Il y eut tout de même quelques départs massifs de séniors dont nous avons encore aujourd’hui du mal à nous remettre en termes de perte de compétence.
Car même en période difficile, il faut absolument maintenir les compétences. Hors certaines sont aujourd’hui détenues de manière exclusive par des sous-traitants voire par certains salariés en intérim !
Dans les périodes d’incertitudes comme celle que nous allons traverser, les seules vraies valeurs qui restent à une entreprise sont le travail, la transparence et l’équité.
· Le travail : Les salariés s’en chargent.

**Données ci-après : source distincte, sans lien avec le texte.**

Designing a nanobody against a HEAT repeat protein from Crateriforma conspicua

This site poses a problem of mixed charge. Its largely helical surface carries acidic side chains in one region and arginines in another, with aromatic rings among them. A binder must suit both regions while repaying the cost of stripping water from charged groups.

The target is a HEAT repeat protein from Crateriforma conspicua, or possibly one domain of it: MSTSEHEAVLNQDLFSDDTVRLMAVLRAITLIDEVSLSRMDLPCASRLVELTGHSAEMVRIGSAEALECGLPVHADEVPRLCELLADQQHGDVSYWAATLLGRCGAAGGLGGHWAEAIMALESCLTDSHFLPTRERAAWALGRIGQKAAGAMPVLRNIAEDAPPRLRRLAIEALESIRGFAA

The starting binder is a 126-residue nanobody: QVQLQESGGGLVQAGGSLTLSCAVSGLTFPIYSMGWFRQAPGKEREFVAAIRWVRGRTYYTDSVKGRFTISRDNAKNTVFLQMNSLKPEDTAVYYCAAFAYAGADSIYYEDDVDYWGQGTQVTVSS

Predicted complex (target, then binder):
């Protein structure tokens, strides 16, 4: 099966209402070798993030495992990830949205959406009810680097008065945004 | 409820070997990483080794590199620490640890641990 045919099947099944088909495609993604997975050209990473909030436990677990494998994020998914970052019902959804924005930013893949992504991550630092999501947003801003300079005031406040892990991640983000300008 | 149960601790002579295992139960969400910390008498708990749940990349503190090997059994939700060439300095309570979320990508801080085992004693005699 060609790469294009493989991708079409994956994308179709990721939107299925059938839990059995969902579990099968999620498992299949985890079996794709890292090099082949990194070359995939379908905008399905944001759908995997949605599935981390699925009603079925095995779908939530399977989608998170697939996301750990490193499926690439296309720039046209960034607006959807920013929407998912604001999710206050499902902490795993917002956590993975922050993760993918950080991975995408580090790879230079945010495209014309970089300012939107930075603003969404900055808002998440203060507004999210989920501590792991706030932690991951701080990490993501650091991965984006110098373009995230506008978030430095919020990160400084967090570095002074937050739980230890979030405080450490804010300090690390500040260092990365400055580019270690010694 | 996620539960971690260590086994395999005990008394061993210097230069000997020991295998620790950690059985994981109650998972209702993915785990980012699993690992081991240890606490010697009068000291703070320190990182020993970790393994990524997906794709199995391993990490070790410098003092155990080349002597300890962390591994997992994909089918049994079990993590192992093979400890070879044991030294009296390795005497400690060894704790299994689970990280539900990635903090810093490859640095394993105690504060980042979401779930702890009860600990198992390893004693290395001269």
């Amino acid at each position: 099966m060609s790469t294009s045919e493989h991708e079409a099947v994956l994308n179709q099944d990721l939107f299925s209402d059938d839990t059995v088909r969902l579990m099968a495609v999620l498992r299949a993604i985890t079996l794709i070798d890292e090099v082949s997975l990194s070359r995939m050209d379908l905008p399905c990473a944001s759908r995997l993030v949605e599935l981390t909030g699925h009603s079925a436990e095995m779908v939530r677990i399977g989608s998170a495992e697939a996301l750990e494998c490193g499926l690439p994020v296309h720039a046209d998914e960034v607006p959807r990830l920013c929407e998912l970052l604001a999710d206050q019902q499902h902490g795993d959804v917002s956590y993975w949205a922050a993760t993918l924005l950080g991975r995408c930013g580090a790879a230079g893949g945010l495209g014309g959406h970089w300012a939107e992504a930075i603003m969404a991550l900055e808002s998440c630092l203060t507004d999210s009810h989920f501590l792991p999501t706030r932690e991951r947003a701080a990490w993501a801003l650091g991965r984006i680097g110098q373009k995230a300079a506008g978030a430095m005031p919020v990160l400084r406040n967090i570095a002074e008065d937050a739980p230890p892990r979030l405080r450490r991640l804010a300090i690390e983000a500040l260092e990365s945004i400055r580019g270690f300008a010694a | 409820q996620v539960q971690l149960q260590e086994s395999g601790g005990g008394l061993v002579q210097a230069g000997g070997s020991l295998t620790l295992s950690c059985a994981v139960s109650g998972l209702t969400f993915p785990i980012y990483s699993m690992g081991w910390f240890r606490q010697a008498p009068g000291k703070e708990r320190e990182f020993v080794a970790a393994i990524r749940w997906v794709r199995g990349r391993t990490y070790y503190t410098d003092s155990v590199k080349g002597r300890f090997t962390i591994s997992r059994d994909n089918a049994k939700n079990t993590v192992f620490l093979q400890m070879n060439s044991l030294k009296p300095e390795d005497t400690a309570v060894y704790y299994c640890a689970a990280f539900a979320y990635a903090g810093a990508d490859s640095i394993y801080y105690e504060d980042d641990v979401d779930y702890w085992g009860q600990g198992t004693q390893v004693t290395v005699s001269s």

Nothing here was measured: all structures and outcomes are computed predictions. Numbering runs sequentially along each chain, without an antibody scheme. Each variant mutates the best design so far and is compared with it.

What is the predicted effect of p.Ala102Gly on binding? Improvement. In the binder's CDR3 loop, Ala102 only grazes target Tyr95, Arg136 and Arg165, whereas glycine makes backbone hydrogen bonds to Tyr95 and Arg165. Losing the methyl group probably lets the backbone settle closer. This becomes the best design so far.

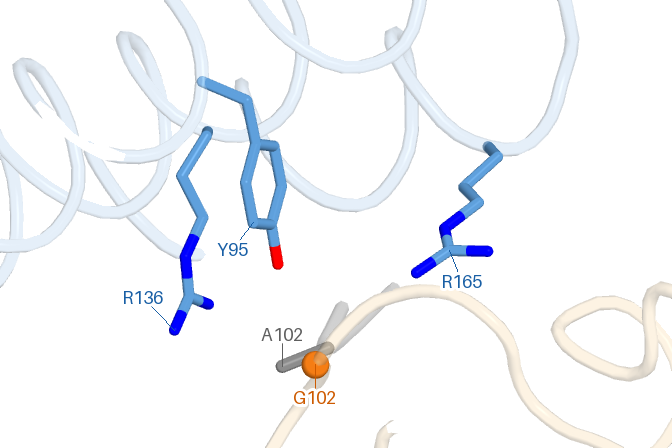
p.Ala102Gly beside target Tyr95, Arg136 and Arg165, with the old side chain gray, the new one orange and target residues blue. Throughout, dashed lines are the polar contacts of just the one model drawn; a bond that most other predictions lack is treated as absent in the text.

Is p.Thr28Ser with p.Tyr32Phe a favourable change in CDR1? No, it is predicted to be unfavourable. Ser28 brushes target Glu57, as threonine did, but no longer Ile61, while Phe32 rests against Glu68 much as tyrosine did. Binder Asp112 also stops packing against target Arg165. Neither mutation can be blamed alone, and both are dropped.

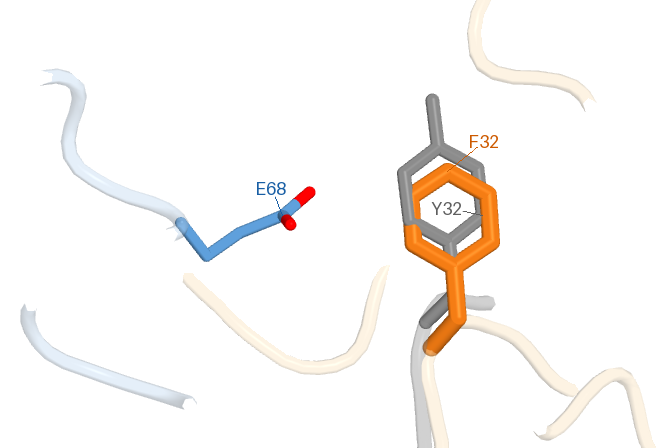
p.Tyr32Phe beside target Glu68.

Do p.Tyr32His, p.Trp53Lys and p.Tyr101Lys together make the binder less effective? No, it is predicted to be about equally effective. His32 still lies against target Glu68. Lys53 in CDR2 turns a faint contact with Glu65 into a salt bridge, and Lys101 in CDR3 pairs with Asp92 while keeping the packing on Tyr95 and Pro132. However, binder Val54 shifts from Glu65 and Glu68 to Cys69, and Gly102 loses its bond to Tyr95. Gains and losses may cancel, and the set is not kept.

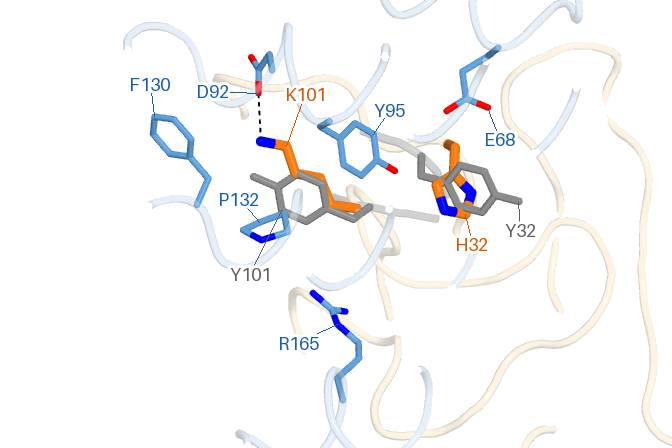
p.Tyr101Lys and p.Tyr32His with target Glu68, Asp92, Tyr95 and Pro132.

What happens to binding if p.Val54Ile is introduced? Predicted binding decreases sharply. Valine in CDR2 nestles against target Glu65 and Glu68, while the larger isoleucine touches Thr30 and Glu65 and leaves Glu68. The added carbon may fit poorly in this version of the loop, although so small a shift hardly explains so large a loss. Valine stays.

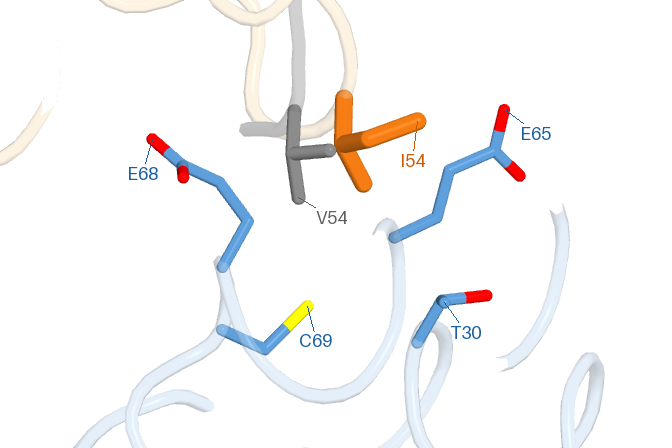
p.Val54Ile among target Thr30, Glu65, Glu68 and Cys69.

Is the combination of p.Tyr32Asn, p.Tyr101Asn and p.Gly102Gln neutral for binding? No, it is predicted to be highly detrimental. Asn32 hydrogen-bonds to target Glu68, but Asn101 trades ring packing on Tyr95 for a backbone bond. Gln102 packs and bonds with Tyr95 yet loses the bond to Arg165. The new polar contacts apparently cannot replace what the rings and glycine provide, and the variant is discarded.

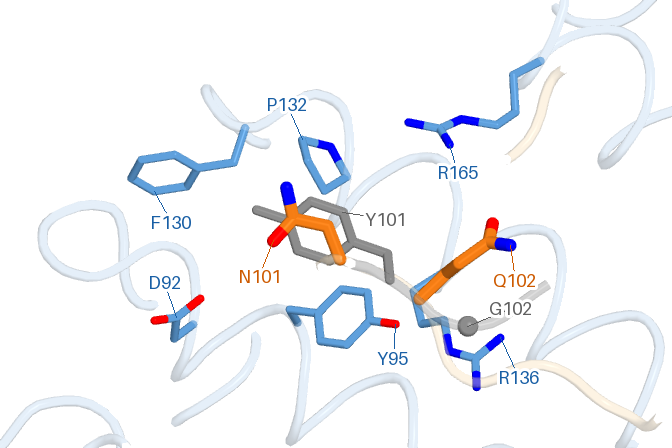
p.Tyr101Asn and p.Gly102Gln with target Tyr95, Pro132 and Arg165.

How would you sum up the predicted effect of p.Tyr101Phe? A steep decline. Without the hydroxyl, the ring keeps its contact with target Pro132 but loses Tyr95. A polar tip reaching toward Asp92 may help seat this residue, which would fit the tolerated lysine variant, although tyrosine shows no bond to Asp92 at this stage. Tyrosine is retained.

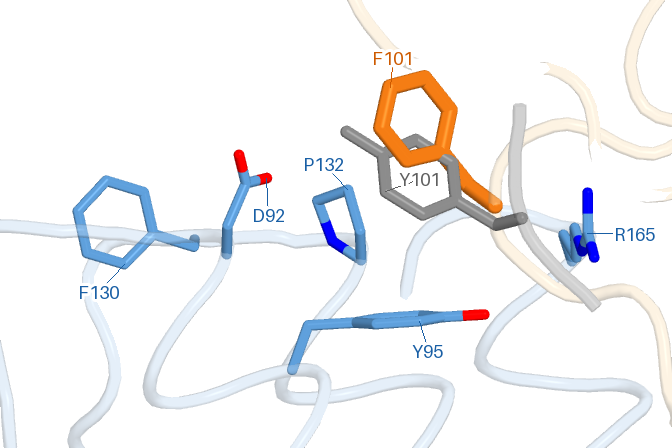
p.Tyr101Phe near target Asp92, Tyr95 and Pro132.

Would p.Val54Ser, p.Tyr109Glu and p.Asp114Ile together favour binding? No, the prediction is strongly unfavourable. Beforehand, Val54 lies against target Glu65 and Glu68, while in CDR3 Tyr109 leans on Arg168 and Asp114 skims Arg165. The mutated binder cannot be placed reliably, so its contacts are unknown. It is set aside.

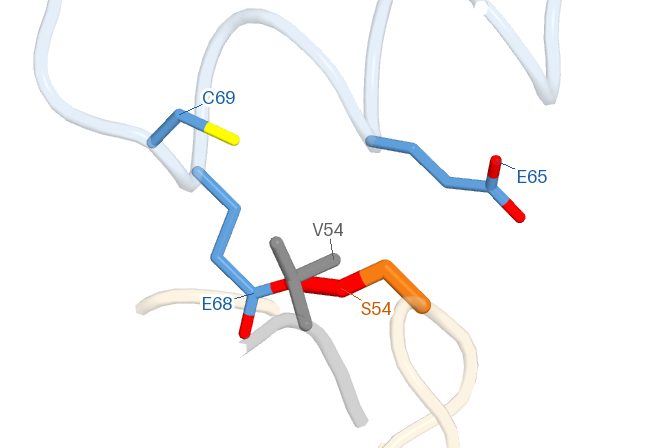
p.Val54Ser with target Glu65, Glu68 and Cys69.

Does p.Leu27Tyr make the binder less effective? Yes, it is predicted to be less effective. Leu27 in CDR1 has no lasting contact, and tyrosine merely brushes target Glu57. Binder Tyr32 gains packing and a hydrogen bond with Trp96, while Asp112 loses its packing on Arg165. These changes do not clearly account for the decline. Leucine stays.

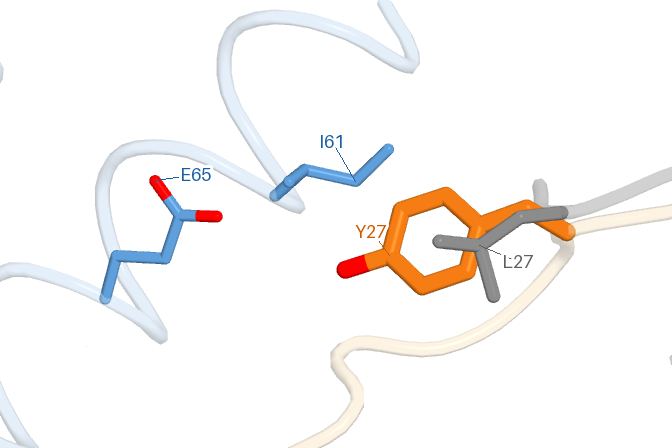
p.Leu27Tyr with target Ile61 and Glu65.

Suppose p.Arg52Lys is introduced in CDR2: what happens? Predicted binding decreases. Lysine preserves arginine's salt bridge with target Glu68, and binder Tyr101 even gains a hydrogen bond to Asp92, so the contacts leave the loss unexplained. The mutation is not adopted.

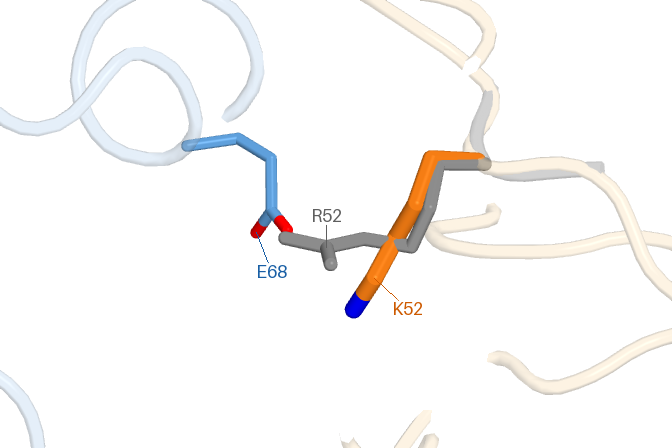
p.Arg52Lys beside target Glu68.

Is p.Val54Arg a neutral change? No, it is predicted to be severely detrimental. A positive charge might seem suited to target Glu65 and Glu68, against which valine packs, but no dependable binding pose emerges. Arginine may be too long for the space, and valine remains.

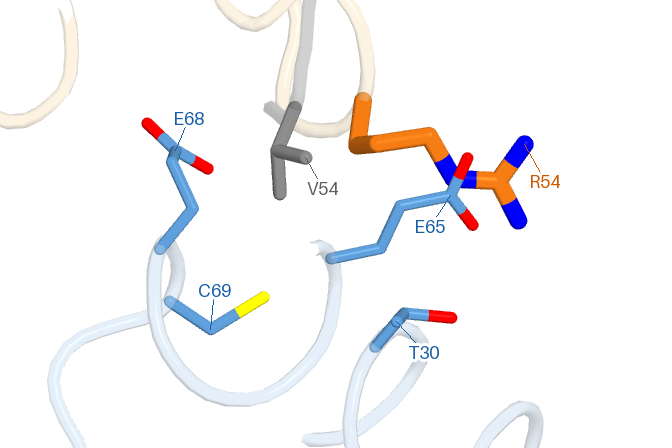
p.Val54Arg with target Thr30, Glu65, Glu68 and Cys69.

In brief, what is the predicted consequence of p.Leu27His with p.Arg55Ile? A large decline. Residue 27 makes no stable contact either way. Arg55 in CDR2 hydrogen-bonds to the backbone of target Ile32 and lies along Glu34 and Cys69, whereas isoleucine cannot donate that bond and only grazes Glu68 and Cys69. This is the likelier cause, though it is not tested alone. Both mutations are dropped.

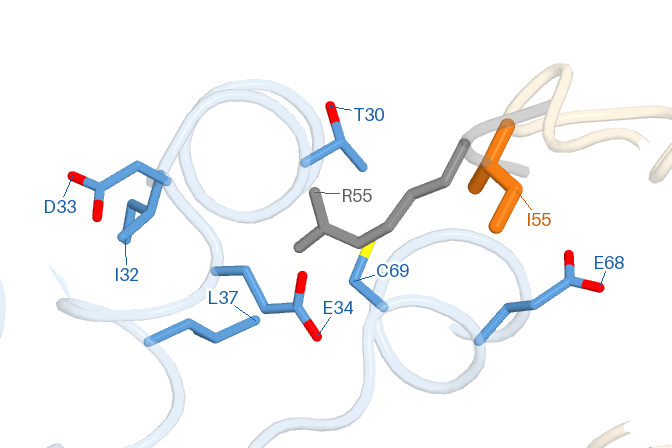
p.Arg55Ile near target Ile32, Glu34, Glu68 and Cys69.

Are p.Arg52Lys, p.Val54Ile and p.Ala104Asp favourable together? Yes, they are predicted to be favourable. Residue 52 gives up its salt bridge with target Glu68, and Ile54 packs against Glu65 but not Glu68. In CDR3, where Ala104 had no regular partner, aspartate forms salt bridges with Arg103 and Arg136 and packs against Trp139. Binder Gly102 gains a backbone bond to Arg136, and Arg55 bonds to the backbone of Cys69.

· La transparence : Elle devra être de mise sur la déclinaison dans la structure hiérarchique des directives données au plus haut niveau. En particulier sur les méthodes mises en place pour effectuer les « économies de structures ».
· La transparence, encore, sera nécessaire sur les investissements qui devront continuer à être mis en place.
· La transparence, enfin, sera indispensable sur ce qui se passera dans les différents établissements d’Eurocopter.
Tout ceci afin de garantir l’équité entre tous les salariés du groupe !
Si les salariés sentent que la direction va dans ce sens, alors il n’y a certainement pas besoin de société de sondage pour mesurer leur engagement !
La CFE-CGC demande à la direction de revenir vers les salariés rapidement si la situation décrite ce jour venait à changer dans le second semestre.